At the foundations of contemporary mathematical logic lies Tarski's model-theoretic definition of logical consequence. Underlying this definition is a division of all expressions of a language into logical and extra-logical. Drawing such a distinction by mere enumeration, as is common in familiar logical languages, means proceeding on an arbitrary basis. To fully secure logical consequence against skeptical attacks it is necessary to devise a criterion of logicality, a mathematically precise and philosophically informative set of principles to demarcate the class of logical constants.

At the center of this thesis is the development of a combined criterion of logicality - involving both model- and proof-theoretic elements. From the semantic tradition it adopts the idea that logic must be formal and that to exhibit this property logical notions must display a high degree of invariance. From the proof-theoretic tradition it takes up the insight that logical expressions must be categorical, in the sense of being uniquely determined by their inferential roles. Together, these conditions delineate a robust core of logical expressions extending the class of standard operators of the first-order predicate calculus. We explore the consequences of the criterion and develop a theory of the notion of Carnap-categoricity, the unique determinability of formal notions.

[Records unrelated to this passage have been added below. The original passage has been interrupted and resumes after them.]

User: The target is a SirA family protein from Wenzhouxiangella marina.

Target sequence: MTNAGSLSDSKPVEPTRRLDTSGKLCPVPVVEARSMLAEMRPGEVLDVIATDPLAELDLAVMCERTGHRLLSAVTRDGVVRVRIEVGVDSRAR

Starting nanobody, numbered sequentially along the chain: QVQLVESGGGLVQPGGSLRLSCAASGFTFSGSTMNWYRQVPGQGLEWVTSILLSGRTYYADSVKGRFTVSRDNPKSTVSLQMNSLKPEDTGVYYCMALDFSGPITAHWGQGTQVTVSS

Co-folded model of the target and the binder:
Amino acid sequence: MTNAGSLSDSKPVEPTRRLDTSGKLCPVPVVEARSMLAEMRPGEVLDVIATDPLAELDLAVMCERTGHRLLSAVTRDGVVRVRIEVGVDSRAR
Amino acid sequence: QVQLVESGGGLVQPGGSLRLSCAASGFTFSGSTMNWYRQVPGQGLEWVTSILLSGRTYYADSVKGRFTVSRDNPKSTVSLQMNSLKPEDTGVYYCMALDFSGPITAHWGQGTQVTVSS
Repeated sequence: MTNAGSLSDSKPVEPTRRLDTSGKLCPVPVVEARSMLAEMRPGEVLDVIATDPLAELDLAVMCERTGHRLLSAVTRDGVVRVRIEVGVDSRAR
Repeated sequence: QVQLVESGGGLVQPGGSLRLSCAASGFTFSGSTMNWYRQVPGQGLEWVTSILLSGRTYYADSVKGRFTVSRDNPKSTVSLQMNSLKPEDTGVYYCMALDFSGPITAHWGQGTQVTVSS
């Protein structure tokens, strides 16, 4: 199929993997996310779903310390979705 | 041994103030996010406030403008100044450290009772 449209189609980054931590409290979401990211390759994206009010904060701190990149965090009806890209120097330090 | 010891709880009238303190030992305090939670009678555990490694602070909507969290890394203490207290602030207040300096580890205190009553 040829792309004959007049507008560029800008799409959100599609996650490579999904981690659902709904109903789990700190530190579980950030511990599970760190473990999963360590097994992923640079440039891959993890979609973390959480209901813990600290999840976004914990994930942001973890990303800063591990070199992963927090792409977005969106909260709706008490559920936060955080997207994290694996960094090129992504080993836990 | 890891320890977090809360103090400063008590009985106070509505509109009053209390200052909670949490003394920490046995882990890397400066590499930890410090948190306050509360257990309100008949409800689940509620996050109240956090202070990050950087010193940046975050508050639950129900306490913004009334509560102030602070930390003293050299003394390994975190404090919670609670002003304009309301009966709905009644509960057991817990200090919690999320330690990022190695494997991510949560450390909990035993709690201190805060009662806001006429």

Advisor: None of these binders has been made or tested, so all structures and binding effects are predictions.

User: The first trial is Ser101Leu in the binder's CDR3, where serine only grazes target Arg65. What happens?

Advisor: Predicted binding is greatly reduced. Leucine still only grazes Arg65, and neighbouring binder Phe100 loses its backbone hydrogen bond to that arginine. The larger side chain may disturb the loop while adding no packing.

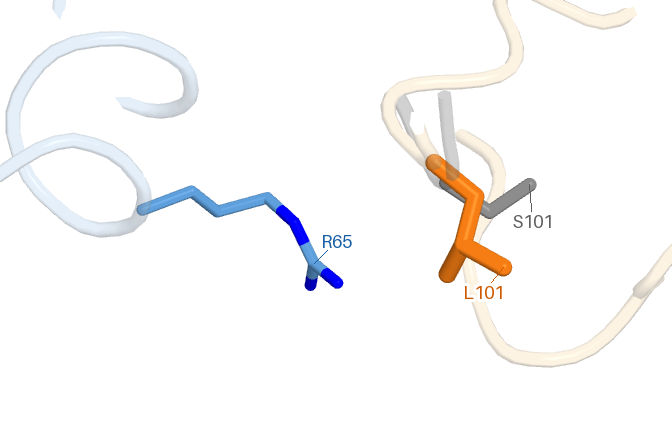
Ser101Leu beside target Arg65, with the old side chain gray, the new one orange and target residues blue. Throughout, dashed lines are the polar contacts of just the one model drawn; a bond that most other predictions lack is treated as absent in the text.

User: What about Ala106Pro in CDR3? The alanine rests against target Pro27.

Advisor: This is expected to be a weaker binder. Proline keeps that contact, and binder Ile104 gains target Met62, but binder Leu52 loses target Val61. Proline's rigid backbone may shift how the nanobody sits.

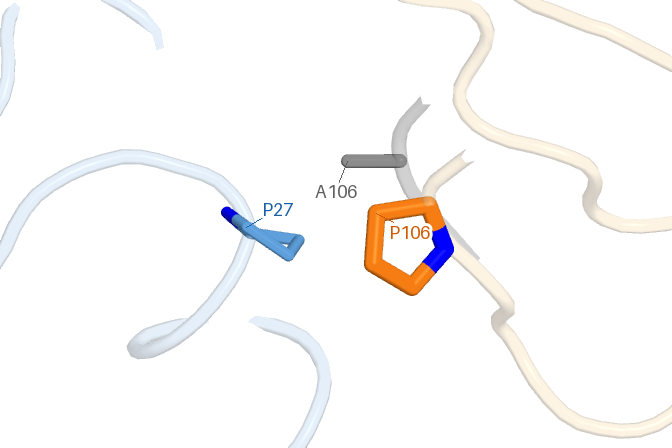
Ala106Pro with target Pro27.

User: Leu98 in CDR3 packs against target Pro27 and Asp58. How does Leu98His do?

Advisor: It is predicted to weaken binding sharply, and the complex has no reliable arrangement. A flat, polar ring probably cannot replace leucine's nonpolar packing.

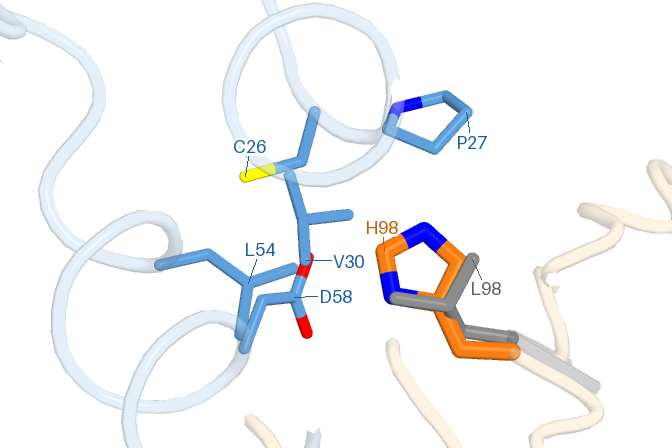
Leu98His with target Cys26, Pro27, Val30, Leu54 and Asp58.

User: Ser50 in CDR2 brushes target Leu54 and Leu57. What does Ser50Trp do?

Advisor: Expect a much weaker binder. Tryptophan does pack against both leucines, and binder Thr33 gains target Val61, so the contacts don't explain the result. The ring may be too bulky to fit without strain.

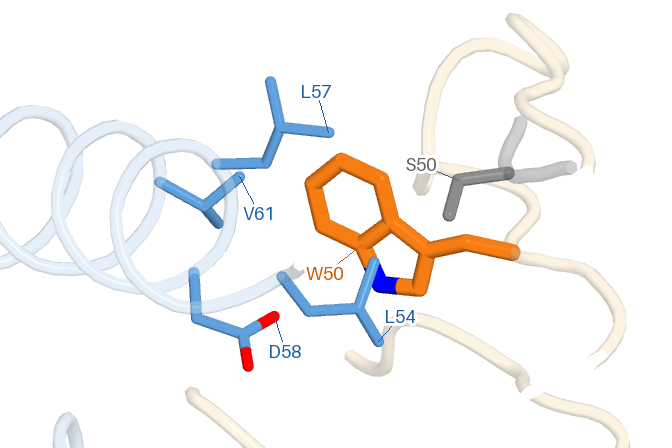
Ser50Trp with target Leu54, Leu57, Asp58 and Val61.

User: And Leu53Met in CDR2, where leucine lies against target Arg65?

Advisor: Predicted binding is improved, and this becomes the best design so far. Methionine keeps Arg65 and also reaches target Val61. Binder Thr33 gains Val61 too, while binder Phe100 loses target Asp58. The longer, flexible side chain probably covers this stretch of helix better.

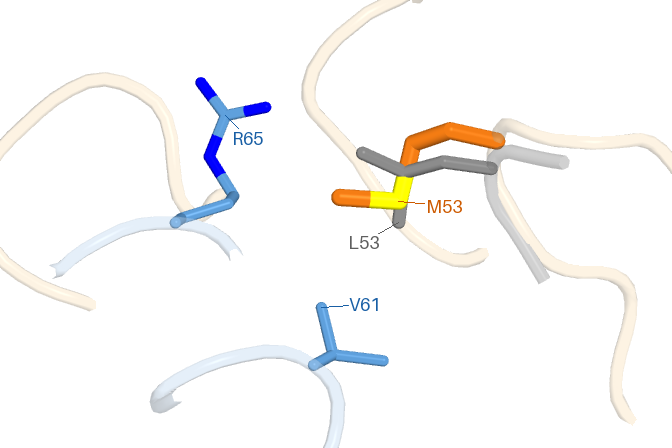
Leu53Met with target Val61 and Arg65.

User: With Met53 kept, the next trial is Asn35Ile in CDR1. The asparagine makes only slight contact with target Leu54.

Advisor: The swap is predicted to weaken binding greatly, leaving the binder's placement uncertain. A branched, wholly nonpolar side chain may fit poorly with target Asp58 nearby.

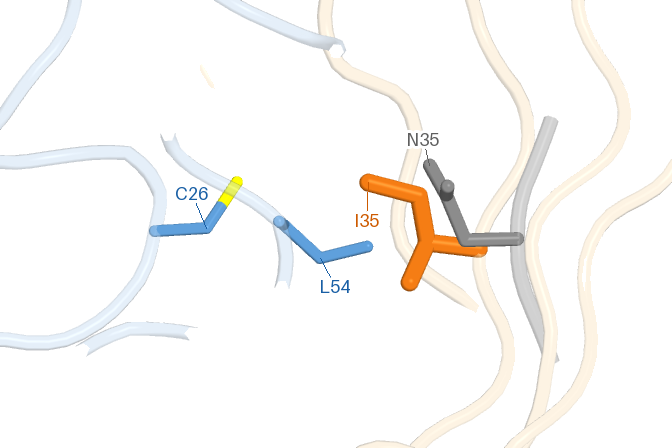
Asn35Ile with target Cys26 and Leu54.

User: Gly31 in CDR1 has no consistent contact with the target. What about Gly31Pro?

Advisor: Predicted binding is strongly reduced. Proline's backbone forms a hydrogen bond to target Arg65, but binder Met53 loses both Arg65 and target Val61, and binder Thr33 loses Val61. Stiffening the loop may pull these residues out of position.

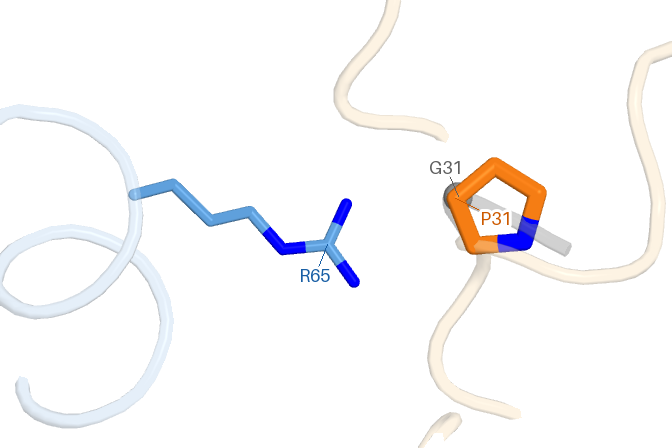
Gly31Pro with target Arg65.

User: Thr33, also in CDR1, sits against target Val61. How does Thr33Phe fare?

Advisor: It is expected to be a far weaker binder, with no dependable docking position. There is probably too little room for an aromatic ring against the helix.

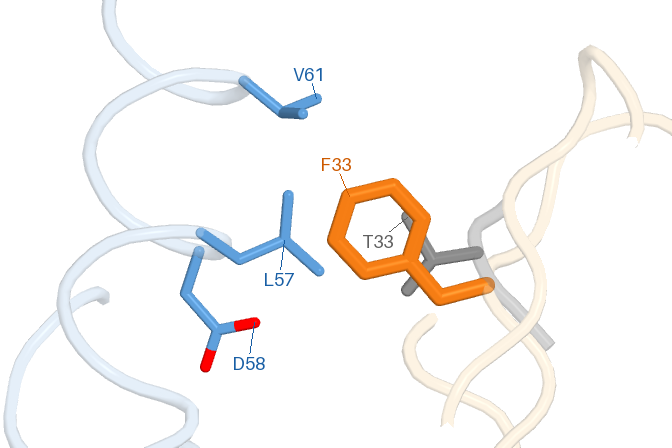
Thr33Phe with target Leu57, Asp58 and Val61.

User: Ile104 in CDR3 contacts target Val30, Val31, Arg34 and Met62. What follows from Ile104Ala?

The very possibility of a combined criterion of the kind pursued here is threatened by a set of underdetermination phenomena, collectively referred to as Carnap's Problem. The thesis presents a comprehensive and systematic examination of the issues pertaining to the underdetermination of the semantics of logical expressions by their syntax and explores the extent and degree of the underdetermination of generalised quantifiers by their inferential roles.

Carnap's problem has a profound impact on adequate formulations of a proper notion of unique determinability of meaning by inference. Due to the failure of the most natural and naive way of understanding what it means for (model-theoretic) meaning to be uniquely determined by inference we develop and defend a new notion of what it means for meaning to be uniquely determined in such a setting and draw out its consequences.